*BRIEF*: Read the records below and report each line in which "before" occurs.

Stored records
-- Opening Marker --
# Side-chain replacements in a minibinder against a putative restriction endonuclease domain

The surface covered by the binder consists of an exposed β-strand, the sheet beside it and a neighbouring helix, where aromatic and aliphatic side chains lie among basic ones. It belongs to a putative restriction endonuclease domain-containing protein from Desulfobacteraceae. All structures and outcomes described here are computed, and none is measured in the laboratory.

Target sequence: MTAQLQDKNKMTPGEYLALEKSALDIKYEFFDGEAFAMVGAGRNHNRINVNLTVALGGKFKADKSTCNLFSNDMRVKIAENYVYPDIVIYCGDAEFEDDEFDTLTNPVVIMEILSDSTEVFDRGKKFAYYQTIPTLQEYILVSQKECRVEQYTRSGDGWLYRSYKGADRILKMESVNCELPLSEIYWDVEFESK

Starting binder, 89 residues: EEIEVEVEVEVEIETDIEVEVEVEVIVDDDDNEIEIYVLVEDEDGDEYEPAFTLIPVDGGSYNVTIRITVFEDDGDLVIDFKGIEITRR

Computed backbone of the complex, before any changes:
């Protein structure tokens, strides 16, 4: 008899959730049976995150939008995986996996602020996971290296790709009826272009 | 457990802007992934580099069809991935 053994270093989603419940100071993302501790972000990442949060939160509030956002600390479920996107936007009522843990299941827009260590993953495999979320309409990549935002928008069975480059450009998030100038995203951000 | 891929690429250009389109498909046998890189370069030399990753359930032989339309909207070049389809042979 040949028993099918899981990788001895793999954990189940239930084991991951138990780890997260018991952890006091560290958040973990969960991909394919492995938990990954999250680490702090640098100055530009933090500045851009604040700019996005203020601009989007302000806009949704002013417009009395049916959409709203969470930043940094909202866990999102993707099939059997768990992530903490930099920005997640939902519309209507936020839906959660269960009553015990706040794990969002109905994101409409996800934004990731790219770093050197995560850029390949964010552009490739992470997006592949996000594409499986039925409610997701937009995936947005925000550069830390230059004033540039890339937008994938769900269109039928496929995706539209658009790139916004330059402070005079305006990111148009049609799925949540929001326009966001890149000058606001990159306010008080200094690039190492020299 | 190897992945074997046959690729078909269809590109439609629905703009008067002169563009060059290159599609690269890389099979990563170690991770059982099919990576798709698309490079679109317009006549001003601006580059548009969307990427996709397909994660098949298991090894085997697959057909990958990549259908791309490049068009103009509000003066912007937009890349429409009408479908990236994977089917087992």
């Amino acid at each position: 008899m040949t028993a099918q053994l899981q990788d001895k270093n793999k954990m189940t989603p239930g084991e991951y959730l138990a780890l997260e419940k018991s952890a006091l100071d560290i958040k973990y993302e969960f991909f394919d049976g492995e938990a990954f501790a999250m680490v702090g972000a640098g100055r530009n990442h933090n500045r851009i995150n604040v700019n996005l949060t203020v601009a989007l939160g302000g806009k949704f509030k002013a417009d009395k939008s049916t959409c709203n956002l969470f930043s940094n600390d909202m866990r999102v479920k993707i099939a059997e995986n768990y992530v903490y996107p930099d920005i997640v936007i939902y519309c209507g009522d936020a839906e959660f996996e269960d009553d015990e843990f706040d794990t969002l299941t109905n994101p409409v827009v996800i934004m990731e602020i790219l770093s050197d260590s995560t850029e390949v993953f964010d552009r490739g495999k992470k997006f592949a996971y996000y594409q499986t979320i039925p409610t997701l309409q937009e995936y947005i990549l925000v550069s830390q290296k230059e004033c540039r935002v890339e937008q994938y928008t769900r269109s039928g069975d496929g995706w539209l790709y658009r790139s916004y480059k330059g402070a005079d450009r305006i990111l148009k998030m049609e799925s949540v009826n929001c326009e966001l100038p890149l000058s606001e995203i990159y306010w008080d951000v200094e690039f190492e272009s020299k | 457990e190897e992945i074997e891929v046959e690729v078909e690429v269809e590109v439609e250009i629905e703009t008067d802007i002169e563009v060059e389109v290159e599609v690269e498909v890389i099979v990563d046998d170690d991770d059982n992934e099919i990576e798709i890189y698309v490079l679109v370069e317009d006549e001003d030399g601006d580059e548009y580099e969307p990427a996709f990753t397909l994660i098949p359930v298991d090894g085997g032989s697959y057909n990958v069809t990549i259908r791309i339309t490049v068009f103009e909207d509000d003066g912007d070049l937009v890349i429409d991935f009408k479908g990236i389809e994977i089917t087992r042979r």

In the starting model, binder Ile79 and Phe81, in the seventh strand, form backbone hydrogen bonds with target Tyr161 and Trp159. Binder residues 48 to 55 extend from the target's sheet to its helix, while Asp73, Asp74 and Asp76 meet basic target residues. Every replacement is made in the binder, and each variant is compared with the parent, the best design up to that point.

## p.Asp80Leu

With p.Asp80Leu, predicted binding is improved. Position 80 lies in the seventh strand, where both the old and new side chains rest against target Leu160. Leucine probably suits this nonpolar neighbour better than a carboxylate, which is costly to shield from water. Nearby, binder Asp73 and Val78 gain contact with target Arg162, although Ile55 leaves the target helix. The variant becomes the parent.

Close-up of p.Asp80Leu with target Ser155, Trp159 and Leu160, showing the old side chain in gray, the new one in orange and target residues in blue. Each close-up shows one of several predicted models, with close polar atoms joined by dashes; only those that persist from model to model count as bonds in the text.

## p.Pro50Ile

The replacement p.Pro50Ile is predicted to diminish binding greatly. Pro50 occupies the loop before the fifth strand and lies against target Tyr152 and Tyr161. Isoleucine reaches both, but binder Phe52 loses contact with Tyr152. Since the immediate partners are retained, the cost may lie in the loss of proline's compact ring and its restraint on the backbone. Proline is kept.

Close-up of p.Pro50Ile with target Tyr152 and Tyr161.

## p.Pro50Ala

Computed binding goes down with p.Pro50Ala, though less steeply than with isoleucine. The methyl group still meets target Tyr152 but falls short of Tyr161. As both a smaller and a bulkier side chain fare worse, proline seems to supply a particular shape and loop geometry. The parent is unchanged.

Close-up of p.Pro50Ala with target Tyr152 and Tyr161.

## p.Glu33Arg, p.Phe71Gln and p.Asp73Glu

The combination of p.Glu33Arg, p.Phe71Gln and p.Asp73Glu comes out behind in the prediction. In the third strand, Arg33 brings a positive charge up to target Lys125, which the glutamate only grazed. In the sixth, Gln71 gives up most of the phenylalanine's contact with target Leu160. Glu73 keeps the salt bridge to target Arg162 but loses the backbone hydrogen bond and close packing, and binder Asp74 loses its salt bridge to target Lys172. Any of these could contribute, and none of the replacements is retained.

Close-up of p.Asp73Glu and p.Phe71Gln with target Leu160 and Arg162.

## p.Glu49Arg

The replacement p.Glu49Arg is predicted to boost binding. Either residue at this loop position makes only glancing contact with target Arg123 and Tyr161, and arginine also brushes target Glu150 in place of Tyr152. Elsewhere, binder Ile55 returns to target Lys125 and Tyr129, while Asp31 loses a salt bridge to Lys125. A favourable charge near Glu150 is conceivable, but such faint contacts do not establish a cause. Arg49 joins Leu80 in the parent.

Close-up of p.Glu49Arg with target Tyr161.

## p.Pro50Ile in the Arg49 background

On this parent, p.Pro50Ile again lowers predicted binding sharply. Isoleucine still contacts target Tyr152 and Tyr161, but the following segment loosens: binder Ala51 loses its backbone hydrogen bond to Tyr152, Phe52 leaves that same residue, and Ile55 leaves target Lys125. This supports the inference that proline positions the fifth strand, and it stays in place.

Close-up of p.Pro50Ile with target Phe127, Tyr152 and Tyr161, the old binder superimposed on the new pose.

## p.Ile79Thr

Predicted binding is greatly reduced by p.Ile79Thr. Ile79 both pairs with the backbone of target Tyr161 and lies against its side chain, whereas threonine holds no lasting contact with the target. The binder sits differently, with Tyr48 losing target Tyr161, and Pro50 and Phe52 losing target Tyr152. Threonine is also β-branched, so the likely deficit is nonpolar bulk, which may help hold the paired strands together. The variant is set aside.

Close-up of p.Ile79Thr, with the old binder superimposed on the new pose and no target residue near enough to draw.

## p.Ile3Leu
-- Closing Marker --
*SOLVED PROBLEM*:
Computed backbone of the complex, before any changes:
The replacement p.Pro50Ile is predicted to diminish binding greatly. Pro50 occupies the loop before the fifth strand and lies against target Tyr152 and Tyr161. Isoleucine reaches both, but binder Phe52 loses contact with Tyr152. Since the immediate partners are retained, the cost may lie in the loss of proline's compact ring and its restraint on the backbone. Proline is kept.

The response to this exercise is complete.